[Items listed in a dataset]
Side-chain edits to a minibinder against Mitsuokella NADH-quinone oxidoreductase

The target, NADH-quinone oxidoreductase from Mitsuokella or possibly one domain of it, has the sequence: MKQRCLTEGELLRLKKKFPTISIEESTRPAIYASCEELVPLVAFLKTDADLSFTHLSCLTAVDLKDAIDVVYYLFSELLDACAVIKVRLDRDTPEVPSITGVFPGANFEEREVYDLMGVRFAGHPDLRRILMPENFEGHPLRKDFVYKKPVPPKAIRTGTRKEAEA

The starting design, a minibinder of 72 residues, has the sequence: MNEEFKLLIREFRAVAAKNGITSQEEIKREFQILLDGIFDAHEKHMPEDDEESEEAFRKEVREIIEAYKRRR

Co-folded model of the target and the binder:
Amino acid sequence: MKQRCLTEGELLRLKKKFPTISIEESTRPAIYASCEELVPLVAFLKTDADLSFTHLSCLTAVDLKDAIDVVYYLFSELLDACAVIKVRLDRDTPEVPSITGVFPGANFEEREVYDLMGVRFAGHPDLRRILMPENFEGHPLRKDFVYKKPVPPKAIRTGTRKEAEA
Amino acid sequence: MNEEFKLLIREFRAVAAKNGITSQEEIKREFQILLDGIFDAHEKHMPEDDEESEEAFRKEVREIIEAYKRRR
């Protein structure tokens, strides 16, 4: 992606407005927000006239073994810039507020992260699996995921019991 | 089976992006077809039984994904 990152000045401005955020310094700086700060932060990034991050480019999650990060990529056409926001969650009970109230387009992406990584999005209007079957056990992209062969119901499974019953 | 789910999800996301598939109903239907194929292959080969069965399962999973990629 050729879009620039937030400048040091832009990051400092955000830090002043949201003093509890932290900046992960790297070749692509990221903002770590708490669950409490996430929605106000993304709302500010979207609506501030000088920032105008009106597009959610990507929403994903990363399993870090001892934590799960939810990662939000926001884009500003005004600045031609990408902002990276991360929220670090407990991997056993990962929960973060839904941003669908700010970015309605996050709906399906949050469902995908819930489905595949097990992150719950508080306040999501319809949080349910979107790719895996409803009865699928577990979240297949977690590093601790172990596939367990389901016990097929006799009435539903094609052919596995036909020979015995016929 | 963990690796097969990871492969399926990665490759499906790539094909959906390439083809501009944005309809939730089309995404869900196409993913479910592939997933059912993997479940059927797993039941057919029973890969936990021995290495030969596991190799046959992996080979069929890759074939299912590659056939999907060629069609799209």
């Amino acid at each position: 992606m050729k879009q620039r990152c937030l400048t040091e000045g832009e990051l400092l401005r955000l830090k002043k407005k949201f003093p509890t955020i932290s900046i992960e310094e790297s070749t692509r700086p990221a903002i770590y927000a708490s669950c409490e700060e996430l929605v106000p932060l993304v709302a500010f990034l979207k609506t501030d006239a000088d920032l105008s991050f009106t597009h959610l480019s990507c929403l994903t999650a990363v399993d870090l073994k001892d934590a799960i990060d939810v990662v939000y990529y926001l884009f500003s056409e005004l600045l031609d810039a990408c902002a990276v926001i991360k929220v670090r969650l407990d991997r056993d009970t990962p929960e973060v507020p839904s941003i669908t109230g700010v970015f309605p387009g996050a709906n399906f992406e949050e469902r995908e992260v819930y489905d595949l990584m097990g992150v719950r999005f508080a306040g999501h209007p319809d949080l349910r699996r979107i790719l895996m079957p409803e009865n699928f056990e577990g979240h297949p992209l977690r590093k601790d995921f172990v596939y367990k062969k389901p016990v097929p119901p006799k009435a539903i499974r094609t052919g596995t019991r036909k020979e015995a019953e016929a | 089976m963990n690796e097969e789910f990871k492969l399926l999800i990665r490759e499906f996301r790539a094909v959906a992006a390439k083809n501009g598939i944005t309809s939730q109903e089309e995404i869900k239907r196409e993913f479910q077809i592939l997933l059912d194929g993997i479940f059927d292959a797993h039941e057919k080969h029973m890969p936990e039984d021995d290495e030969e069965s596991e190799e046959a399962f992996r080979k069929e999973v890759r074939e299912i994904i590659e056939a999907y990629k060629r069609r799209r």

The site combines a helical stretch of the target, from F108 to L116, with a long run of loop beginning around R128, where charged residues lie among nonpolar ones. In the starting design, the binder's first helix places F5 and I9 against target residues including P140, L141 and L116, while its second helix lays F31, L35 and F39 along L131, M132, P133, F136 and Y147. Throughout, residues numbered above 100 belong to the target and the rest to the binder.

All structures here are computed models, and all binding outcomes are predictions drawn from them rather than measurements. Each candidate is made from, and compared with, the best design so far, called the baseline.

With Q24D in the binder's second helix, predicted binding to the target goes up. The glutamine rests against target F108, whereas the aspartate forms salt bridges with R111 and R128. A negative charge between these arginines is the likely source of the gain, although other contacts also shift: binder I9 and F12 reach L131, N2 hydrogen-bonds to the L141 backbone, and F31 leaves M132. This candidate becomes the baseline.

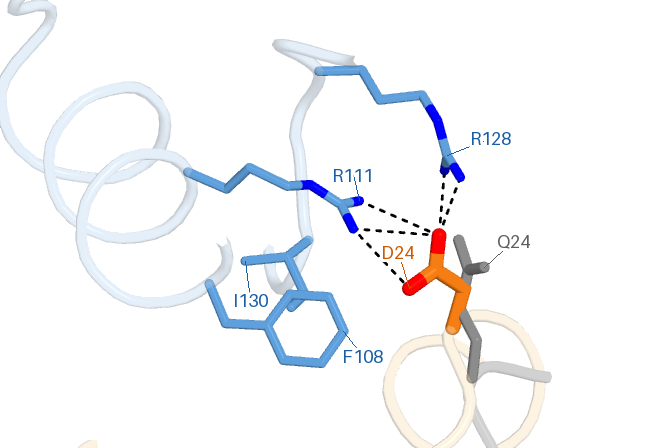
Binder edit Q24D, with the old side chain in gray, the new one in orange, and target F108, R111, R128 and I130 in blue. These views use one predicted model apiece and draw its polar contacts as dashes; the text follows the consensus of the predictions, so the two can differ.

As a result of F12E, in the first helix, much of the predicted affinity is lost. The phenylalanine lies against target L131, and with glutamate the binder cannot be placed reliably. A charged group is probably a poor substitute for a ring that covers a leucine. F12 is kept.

# [REQUIRED ACTION]
The copy should start at the line that contains "The site combines", end at the last line of the entries above, and match each line exactly, with pictures dropped.

# [RESPONSE TO THE TASK]
The site combines a helical stretch of the target, from F108 to L116, with a long run of loop beginning around R128, where charged residues lie among nonpolar ones. In the starting design, the binder's first helix places F5 and I9 against target residues including P140, L141 and L116, while its second helix lays F31, L35 and F39 along L131, M132, P133, F136 and Y147. Throughout, residues numbered above 100 belong to the target and the rest to the binder.

All structures here are computed models, and all binding outcomes are predictions drawn from them rather than measurements. Each candidate is made from, and compared with, the best design so far, called the baseline.

With Q24D in the binder's second helix, predicted binding to the target goes up. The glutamine rests against target F108, whereas the aspartate forms salt bridges with R111 and R128. A negative charge between these arginines is the likely source of the gain, although other contacts also shift: binder I9 and F12 reach L131, N2 hydrogen-bonds to the L141 backbone, and F31 leaves M132. This candidate becomes the baseline.

Binder edit Q24D, with the old side chain in gray, the new one in orange, and target F108, R111, R128 and I130 in blue. These views use one predicted model apiece and draw its polar contacts as dashes; the text follows the consensus of the predictions, so the two can differ.

As a result of F12E, in the first helix, much of the predicted affinity is lost. The phenylalanine lies against target L131, and with glutamate the binder cannot be placed reliably. A charged group is probably a poor substitute for a ring that covers a leucine. F12 is kept.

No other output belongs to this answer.